When a user comes to the search engine and does a query, typically by giving keywords, the engine looks up the index, and contains a list of best matching web pages according to its criteria, usually with a short summary containing the document title and sometimes parts of the text. Most search engines support the use of Boolean terms AND, OR and NOT to further refine your search. An advanced feature is proximity search, which allows you to define the distance between keywords.

The usefulness of a search engine depends on the relevance of the results it gives back. While there may be millions of webpages that contain a particular word or phrase, some pages may be more relevant, popular, or authoritative than others. Most search engines use methods to rank the results to provide the "best" results first. How a search engine decides which pages are the best matches, and what order the results to be shown in, varies widely from one engine to another. The methods also change over time as Internet usage changes and new techniques developed.

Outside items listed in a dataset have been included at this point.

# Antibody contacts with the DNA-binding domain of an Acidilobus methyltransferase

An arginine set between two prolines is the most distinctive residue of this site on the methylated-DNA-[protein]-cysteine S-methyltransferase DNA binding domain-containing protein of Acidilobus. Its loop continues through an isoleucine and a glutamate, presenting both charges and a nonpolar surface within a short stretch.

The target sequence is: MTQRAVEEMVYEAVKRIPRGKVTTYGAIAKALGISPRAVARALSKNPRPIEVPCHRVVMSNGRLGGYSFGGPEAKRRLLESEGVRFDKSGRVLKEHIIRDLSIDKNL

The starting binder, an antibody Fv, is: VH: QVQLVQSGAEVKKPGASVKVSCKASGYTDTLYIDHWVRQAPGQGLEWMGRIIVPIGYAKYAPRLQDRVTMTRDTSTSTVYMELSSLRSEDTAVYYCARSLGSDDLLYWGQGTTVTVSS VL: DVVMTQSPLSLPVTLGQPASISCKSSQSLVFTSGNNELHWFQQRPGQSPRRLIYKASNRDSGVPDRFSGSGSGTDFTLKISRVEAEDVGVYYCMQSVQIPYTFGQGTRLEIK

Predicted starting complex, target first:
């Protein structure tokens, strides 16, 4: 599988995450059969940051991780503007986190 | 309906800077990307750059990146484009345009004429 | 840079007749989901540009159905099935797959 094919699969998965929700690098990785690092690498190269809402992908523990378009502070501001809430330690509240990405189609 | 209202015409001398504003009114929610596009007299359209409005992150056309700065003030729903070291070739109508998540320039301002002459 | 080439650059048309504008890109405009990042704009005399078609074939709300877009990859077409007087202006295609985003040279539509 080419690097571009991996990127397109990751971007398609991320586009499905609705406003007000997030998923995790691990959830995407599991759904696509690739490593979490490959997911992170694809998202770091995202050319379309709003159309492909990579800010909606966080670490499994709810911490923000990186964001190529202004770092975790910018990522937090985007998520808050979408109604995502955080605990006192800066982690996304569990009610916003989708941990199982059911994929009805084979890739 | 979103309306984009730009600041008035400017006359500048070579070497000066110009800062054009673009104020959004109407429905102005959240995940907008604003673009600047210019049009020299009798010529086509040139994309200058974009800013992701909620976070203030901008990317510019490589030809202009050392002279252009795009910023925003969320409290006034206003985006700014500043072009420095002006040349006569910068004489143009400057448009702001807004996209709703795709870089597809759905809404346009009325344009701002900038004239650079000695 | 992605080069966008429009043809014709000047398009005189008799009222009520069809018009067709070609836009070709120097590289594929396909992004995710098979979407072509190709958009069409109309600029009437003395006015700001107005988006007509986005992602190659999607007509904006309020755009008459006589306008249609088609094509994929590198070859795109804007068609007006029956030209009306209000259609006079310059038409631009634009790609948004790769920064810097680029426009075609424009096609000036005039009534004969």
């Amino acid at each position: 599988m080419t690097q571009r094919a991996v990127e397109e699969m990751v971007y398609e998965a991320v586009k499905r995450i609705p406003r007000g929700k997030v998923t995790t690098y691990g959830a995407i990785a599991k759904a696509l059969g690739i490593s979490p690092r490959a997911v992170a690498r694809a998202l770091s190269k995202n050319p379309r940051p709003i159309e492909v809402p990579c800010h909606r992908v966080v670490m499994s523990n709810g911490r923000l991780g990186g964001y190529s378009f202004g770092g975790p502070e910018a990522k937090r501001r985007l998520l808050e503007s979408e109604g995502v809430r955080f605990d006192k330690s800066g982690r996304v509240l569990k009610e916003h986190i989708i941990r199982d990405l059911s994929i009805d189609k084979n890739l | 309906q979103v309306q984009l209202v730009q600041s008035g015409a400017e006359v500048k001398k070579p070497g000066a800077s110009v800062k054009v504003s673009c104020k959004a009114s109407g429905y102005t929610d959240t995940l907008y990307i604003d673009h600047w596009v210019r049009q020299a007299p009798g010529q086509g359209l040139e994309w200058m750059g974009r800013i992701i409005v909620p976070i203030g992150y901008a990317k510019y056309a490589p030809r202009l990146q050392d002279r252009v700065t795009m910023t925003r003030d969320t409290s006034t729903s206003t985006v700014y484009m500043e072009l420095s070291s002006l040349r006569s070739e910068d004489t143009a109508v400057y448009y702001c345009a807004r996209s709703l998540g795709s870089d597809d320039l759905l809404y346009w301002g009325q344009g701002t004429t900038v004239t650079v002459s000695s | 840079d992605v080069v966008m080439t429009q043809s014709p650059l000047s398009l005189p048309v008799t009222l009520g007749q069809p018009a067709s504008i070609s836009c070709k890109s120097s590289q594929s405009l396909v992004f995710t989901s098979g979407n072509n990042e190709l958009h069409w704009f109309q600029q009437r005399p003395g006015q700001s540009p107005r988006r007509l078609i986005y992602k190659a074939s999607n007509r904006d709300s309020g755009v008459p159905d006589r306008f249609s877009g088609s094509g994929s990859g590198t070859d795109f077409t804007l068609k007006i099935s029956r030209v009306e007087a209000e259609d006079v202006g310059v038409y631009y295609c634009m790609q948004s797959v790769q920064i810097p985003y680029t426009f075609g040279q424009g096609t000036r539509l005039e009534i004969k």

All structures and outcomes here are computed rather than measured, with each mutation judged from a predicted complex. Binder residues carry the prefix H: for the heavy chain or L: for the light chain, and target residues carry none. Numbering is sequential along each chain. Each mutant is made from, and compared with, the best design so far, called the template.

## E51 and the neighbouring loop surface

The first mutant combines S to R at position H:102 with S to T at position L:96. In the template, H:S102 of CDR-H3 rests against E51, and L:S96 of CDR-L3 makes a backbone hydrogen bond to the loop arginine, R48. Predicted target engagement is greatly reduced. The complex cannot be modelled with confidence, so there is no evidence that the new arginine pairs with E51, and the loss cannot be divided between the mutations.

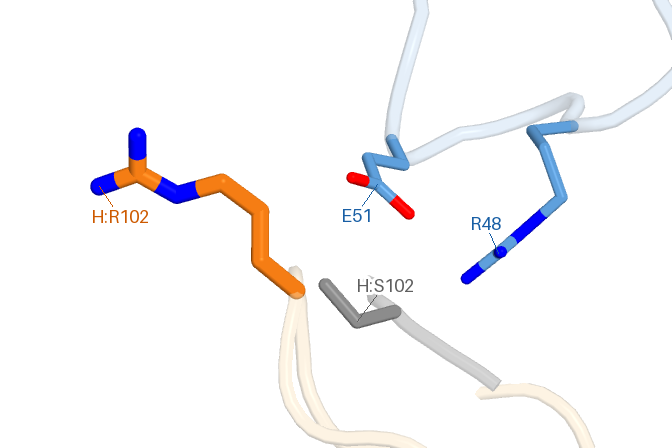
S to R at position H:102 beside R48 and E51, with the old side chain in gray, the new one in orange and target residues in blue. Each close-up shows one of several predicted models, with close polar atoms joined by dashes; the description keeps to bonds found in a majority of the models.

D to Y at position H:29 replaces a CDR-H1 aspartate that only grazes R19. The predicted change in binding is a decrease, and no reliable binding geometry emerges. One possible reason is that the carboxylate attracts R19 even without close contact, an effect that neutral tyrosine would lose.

Most Web search engines are commercial ventures supported by advertising revenue and, consequently, employing about the controversial practice of allowing advertisers to pay money to have their listings ranked higher in search results.

The vast majority of search engines are run by private companies using proprietary algorithms and closed databases, the most popular currently being Google, MSN Search and Yahoo! Search. But the open-source search engine technology available, such as Dig, Nutch, Sena, Egothor, OpenFTS, Data Search park and many others.